Faith isn't about having everything figured out. Faith is about following the quiet voice of God without having everything figured out ahead of time.
-Rachel Held Evans

It has been a particularly hard season for us, the last few months. We've both experienced loss professionally and personally, still navigating the foster/adoption system, and both of us working almost non-stop. We had become ships passing in the night; disconnected, weary, strangers. I walked through Wal-mart as I waited for an oil change, and wondered how to re-connect, thinking about the next few months and how busy they'd be, especially if kids were placed with us. I walked in and out of the aisles aimlessly, hoping to hear my name called so that I could get my car, when I saw them. 

Puzzles. 

I hate puzzles. I always have. I've never understood why someone would willingly take a beautifully completed picture and break it down into tiny odd shaped pieces, only to try and put it back together again. It's like humpty dumpty but with less purpose. At least he had a fall that broke him. 

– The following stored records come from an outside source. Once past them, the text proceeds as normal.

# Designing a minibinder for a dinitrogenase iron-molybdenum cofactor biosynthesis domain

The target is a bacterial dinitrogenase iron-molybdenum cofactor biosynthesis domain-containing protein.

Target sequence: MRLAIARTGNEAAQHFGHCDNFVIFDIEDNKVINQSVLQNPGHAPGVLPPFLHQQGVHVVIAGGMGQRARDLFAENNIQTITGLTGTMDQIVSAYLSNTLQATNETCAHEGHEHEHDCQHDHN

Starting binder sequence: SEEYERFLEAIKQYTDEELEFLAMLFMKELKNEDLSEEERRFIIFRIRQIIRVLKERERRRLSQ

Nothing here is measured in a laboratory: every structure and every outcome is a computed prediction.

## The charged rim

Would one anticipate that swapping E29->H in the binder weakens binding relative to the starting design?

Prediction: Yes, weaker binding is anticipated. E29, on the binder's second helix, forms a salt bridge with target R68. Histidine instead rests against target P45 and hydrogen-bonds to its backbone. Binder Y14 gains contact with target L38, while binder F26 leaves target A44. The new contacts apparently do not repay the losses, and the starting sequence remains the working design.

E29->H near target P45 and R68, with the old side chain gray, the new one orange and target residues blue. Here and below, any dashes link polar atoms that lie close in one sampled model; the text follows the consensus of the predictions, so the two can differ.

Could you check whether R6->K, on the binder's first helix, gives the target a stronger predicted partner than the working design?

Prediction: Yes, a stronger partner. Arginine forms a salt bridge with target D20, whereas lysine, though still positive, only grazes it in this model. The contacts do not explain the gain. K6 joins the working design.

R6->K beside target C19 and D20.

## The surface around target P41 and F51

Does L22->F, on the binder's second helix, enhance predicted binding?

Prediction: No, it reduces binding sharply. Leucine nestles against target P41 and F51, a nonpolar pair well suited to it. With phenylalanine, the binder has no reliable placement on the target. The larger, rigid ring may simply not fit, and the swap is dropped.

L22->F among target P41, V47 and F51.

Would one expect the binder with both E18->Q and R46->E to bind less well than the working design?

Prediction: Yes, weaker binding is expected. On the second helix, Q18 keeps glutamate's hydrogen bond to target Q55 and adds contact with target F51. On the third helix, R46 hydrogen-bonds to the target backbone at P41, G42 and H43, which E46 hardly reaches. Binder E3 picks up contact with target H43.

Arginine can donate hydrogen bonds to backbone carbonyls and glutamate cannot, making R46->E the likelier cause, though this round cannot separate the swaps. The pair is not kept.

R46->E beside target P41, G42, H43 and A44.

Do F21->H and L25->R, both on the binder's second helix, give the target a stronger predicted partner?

That's what I was thinking this morning when God reminded me about our fall. Three years ago our world broke apart and that "perfect" completed picture I'd held onto for so long shattered. I didn't know if I could pick up the pieces again. When I'd cry out, He'd remind me that He knew where we were going, that I just needed to trust Him--piece by piece. And so I did, begrudgingly. One by one my husband and I put the pieces back together again-- slowly, carefully, kindly. We found our way back to oneness. 

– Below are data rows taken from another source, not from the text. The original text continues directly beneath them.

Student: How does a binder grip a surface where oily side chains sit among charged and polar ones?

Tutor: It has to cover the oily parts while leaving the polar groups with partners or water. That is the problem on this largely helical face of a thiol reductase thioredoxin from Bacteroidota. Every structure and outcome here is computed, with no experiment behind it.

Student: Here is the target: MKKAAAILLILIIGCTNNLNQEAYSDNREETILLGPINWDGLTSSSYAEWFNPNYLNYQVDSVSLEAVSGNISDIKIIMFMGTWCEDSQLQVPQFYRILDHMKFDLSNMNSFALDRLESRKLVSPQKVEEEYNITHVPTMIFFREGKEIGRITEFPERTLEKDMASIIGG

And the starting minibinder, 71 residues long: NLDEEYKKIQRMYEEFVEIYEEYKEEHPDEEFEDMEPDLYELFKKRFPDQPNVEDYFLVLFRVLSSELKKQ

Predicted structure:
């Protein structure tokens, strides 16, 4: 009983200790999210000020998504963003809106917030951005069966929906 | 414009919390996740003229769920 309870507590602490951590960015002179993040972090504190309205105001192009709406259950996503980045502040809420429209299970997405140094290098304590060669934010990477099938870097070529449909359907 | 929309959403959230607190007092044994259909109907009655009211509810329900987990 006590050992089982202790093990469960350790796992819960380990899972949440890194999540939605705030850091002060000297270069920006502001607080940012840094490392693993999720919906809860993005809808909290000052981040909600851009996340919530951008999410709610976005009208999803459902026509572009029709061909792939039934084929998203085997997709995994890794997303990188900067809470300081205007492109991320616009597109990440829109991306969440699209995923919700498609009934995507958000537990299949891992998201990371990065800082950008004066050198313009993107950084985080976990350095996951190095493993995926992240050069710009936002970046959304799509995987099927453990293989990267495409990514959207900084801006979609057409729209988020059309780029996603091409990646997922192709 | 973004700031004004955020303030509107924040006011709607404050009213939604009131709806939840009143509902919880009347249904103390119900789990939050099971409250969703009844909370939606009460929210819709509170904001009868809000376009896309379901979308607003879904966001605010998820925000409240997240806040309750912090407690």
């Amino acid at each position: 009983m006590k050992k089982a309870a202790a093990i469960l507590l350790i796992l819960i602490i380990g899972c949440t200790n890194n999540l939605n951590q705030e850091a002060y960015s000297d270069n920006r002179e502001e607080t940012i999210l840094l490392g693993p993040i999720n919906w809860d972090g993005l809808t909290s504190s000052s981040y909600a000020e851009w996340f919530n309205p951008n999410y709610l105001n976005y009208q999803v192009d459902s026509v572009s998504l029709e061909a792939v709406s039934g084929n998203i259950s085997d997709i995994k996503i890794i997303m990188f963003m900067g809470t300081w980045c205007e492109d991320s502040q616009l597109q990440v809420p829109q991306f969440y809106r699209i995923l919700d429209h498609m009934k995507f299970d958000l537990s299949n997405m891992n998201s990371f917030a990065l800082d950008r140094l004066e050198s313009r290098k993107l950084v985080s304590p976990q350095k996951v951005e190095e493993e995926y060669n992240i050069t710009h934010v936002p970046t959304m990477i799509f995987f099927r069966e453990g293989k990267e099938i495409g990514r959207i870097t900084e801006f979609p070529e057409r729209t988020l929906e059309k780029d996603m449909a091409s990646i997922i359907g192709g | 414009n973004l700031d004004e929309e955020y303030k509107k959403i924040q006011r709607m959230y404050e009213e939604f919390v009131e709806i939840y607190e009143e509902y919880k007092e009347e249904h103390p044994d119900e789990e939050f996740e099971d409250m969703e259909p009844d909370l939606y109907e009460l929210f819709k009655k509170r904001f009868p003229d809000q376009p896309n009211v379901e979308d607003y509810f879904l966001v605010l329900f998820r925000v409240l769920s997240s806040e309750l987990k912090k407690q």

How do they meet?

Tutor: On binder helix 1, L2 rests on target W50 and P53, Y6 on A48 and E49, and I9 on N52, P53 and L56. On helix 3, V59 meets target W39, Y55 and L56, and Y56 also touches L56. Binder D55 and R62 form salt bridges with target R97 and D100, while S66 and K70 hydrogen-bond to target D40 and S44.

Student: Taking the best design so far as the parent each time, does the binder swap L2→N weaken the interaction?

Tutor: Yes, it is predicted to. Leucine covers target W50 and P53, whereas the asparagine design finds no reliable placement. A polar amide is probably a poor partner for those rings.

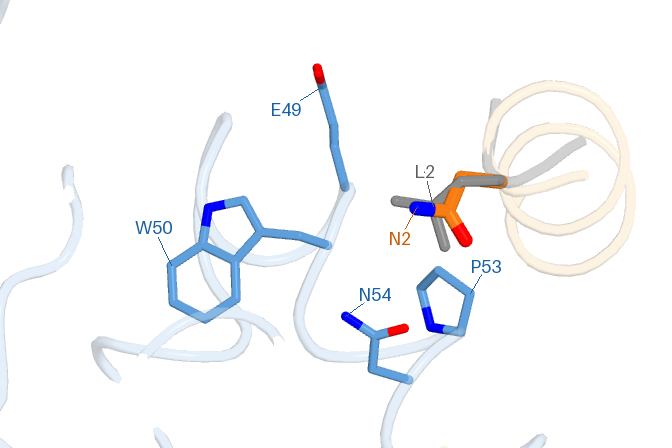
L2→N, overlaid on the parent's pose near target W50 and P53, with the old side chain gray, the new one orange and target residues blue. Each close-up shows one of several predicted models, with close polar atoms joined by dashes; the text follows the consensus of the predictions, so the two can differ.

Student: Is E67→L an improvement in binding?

To some extent humpty dumpty is all of us. We've all had a fall and needed to be put back together again. The perfectly completed picture on the puzzle box is usually one of our own making, one we've tried to hold onto...hold it all together alone and in our own strength. I hated puzzles because I wanted to keep that picture perfect and complete. I wanted to know the answers and skip the hard part.

But sometimes we need to be broken.

Sometimes that perfect picture has to be shattered, and put together again one tiny piece at a time. Ann Voskamp says that brokenness always leads to abundance. The wheat has to be planted to sprout seed, the seed has to be crushed to make flour, the bread has to be broken to be shared. Jesus fed the five thousand by breaking loaves of bread, and then He'd break Himself so that we could be eternally fed.


Truly, truly, I say to you, unless a grain of wheat falls into the earth and dies, it remains alone; but if it dies, it bears much fruit. John 12:24

I browse the puzzles and pick out a Christmas scene right out of a Norman Rockwell painting. It has a street lined with sparkly trees, small corner stores, a girl on a sled, and an old red pick up truck with a plump Christmas tree in the back. It looks like the perfect American scene in the perfect American town. 

But I know better now.

I pour the contents out on the table to my husbands glee (because he loves puzzles), and we set to work together, picking up the pieces. One by one it's slow going, but not so very different from the pieces we had to pick up a few years ago.

I smile as we talk over the odd shaped pieces. Our hands work together as our hearts connect, and I think on all I'm thankful for. Brokenness, God's gentle leading, and yes, maybe even puzzles. 

I think I might like puzzles after all.